*** The input Section Begins ***

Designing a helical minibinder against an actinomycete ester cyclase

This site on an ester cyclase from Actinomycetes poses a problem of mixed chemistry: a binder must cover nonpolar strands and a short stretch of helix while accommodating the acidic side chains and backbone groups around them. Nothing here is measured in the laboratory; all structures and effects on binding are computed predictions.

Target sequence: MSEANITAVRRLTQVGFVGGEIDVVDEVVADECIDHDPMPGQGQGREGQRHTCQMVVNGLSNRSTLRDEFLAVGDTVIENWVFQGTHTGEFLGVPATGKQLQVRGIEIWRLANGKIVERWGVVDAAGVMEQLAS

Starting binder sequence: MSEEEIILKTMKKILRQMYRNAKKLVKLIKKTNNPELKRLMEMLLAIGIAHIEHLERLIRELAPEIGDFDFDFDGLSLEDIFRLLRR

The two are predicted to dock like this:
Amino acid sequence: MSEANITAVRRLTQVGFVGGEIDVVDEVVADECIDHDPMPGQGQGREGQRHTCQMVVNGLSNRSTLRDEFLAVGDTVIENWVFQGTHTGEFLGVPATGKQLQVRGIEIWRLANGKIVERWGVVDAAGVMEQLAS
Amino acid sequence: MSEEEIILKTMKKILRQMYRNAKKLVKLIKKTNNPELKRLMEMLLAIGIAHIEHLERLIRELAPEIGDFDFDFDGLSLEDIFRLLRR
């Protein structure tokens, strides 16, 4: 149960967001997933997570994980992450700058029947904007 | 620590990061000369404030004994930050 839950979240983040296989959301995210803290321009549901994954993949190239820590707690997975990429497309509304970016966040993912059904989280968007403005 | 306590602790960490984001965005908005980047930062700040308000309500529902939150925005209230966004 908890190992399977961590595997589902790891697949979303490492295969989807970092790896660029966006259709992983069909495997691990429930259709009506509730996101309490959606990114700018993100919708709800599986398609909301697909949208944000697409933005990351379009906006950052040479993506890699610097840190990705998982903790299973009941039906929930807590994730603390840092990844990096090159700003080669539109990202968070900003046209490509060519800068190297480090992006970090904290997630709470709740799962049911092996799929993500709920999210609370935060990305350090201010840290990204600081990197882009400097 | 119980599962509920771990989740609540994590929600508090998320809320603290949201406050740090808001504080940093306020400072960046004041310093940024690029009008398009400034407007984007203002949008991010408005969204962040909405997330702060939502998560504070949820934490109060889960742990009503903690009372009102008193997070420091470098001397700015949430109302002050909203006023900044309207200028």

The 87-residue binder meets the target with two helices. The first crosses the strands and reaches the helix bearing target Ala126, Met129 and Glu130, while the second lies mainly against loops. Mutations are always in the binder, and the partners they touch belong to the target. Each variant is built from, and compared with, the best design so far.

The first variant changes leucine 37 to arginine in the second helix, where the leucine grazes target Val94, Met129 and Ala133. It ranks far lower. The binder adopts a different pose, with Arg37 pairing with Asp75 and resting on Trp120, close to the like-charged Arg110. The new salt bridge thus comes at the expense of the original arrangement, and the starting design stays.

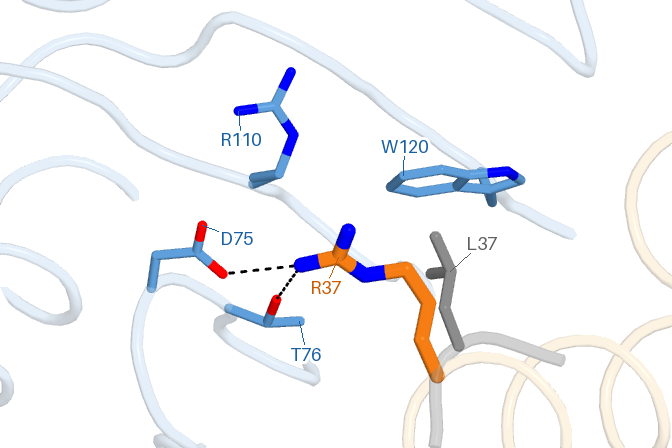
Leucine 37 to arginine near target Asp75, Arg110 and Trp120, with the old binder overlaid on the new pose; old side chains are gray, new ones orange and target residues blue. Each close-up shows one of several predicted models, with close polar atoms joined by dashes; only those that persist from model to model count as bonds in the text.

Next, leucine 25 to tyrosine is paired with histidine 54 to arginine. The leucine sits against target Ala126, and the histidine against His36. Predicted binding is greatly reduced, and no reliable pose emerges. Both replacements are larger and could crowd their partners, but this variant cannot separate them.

*** The input Section Ends ***

Task goal:
Could you repeat every record exactly as written, with the pictures left out?

Written reply:
Designing a helical minibinder against an actinomycete ester cyclase

This site on an ester cyclase from Actinomycetes poses a problem of mixed chemistry: a binder must cover nonpolar strands and a short stretch of helix while accommodating the acidic side chains and backbone groups around them. Nothing here is measured in the laboratory; all structures and effects on binding are computed predictions.

Target sequence: MSEANITAVRRLTQVGFVGGEIDVVDEVVADECIDHDPMPGQGQGREGQRHTCQMVVNGLSNRSTLRDEFLAVGDTVIENWVFQGTHTGEFLGVPATGKQLQVRGIEIWRLANGKIVERWGVVDAAGVMEQLAS

Starting binder sequence: MSEEEIILKTMKKILRQMYRNAKKLVKLIKKTNNPELKRLMEMLLAIGIAHIEHLERLIRELAPEIGDFDFDFDGLSLEDIFRLLRR

The two are predicted to dock like this:
Amino acid sequence: MSEANITAVRRLTQVGFVGGEIDVVDEVVADECIDHDPMPGQGQGREGQRHTCQMVVNGLSNRSTLRDEFLAVGDTVIENWVFQGTHTGEFLGVPATGKQLQVRGIEIWRLANGKIVERWGVVDAAGVMEQLAS
Amino acid sequence: MSEEEIILKTMKKILRQMYRNAKKLVKLIKKTNNPELKRLMEMLLAIGIAHIEHLERLIRELAPEIGDFDFDFDGLSLEDIFRLLRR
């Protein structure tokens, strides 16, 4: 149960967001997933997570994980992450700058029947904007 | 620590990061000369404030004994930050 839950979240983040296989959301995210803290321009549901994954993949190239820590707690997975990429497309509304970016966040993912059904989280968007403005 | 306590602790960490984001965005908005980047930062700040308000309500529902939150925005209230966004 908890190992399977961590595997589902790891697949979303490492295969989807970092790896660029966006259709992983069909495997691990429930259709009506509730996101309490959606990114700018993100919708709800599986398609909301697909949208944000697409933005990351379009906006950052040479993506890699610097840190990705998982903790299973009941039906929930807590994730603390840092990844990096090159700003080669539109990202968070900003046209490509060519800068190297480090992006970090904290997630709470709740799962049911092996799929993500709920999210609370935060990305350090201010840290990204600081990197882009400097 | 119980599962509920771990989740609540994590929600508090998320809320603290949201406050740090808001504080940093306020400072960046004041310093940024690029009008398009400034407007984007203002949008991010408005969204962040909405997330702060939502998560504070949820934490109060889960742990009503903690009372009102008193997070420091470098001397700015949430109302002050909203006023900044309207200028």

The 87-residue binder meets the target with two helices. The first crosses the strands and reaches the helix bearing target Ala126, Met129 and Glu130, while the second lies mainly against loops. Mutations are always in the binder, and the partners they touch belong to the target. Each variant is built from, and compared with, the best design so far.

The first variant changes leucine 37 to arginine in the second helix, where the leucine grazes target Val94, Met129 and Ala133. It ranks far lower. The binder adopts a different pose, with Arg37 pairing with Asp75 and resting on Trp120, close to the like-charged Arg110. The new salt bridge thus comes at the expense of the original arrangement, and the starting design stays.

Leucine 37 to arginine near target Asp75, Arg110 and Trp120, with the old binder overlaid on the new pose; old side chains are gray, new ones orange and target residues blue. Each close-up shows one of several predicted models, with close polar atoms joined by dashes; only those that persist from model to model count as bonds in the text.

Next, leucine 25 to tyrosine is paired with histidine 54 to arginine. The leucine sits against target Ala126, and the histidine against His36. Predicted binding is greatly reduced, and no reliable pose emerges. Both replacements are larger and could crowd their partners, but this variant cannot separate them.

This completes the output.